Swinbank, Richard
(2008).
Virtual forced splitting in multidimensional access methods.
University of Birmingham.
Ph.D.
Abstract
External, tree-based, multidimensional access methods typically attempt to provide B+ tree like behaviour and performance in the organisation of large collections of multidimensional data. The B+ tree’s efficiency comes directly from the fact that it organises data occupying a single dimension, which can be linearly ordered, and partitioned at arbitrary points in that order. Using a multiway tree to partition a multidimensional space becomes increasingly difficult with increasing dimensionality, often leading to the loss of desirable properties like high fanout and low internode overlap.
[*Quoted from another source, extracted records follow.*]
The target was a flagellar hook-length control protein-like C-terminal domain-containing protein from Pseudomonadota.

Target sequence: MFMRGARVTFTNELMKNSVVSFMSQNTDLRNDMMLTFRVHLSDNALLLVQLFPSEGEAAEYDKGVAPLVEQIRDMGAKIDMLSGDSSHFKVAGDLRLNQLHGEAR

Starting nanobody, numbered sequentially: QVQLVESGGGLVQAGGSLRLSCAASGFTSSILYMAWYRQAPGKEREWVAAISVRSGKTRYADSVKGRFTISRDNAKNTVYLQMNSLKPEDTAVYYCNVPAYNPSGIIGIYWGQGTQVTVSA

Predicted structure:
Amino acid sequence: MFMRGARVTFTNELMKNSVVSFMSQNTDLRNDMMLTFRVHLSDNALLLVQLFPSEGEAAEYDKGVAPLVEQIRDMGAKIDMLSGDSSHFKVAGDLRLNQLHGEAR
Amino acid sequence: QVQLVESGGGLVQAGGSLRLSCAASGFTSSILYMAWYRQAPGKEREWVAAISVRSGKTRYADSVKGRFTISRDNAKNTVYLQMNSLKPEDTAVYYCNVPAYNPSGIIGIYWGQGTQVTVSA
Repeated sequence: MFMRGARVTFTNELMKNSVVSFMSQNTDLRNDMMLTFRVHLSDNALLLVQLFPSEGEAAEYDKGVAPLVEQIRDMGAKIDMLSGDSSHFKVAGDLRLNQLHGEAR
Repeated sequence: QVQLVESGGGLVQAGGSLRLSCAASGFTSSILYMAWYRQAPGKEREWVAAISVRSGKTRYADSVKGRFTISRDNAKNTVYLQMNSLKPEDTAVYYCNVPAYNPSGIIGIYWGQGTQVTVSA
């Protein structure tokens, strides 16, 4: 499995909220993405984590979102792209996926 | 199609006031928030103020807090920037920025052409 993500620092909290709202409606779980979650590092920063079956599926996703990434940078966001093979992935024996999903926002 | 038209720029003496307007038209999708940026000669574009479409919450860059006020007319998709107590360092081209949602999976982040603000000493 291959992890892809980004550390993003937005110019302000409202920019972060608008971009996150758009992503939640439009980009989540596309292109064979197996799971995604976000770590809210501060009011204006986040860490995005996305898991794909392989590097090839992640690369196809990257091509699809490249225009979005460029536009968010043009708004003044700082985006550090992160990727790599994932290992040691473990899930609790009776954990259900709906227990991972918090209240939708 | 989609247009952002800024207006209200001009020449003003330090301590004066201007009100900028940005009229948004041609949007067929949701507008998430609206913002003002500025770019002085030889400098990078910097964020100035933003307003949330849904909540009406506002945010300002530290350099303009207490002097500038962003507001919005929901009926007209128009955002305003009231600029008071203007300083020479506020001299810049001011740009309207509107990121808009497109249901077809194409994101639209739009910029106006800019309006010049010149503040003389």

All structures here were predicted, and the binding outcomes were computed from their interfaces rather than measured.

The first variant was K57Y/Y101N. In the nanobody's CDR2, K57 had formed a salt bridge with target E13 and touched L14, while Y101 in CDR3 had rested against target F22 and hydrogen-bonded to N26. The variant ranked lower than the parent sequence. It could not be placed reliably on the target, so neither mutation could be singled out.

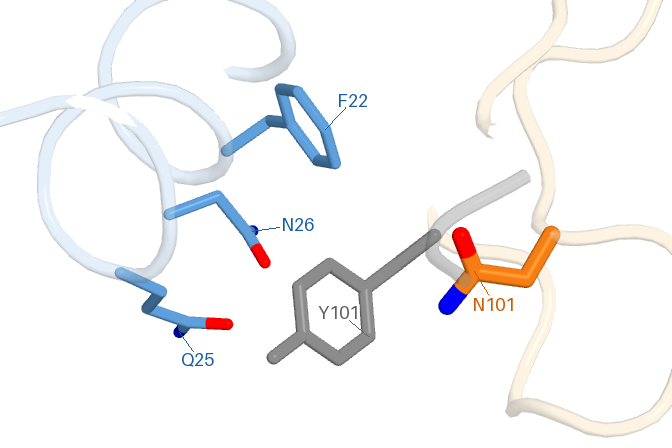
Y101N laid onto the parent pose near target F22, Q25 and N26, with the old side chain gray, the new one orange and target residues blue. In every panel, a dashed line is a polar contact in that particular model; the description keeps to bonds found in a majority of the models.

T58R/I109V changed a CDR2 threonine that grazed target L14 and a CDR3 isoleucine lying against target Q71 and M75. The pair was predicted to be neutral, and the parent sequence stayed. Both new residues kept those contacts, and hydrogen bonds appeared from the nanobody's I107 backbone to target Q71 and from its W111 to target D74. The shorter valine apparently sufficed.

The K-D-B tree is an example of a structure in which one property, that of zero internode overlap, is provided at the expense of another, high fanout. Its approach to doing this, by forced splitting, is shared by a collection of other structures, and in 1995 Freeston suggested a novel approach to mitigate the effects of forced splits, by executing them virtually. This approach has not been taken up widely, but we believe it shows a great deal of promise. In the thesis, we examine the virtual forced splitting approach in depth. We identify a number of problems presented by the approach, and propose solutions to them, allowing us to characterise a general class of virtual forced splitting structures that we call VFS-trees. The efficacy of our approach is demonstrated by our implementation of a new VFS structure, and by what we believe to be the first implementation of a BV-tree, together with new algorithms for region and K Nearest Neighbour search. We further report experimental results on construction, exact-match search and K-NN search of BV-trees, and show how they compare, very favourably, with the corresponding operations on the currently most popular multidimensional file access method, the R*-tree.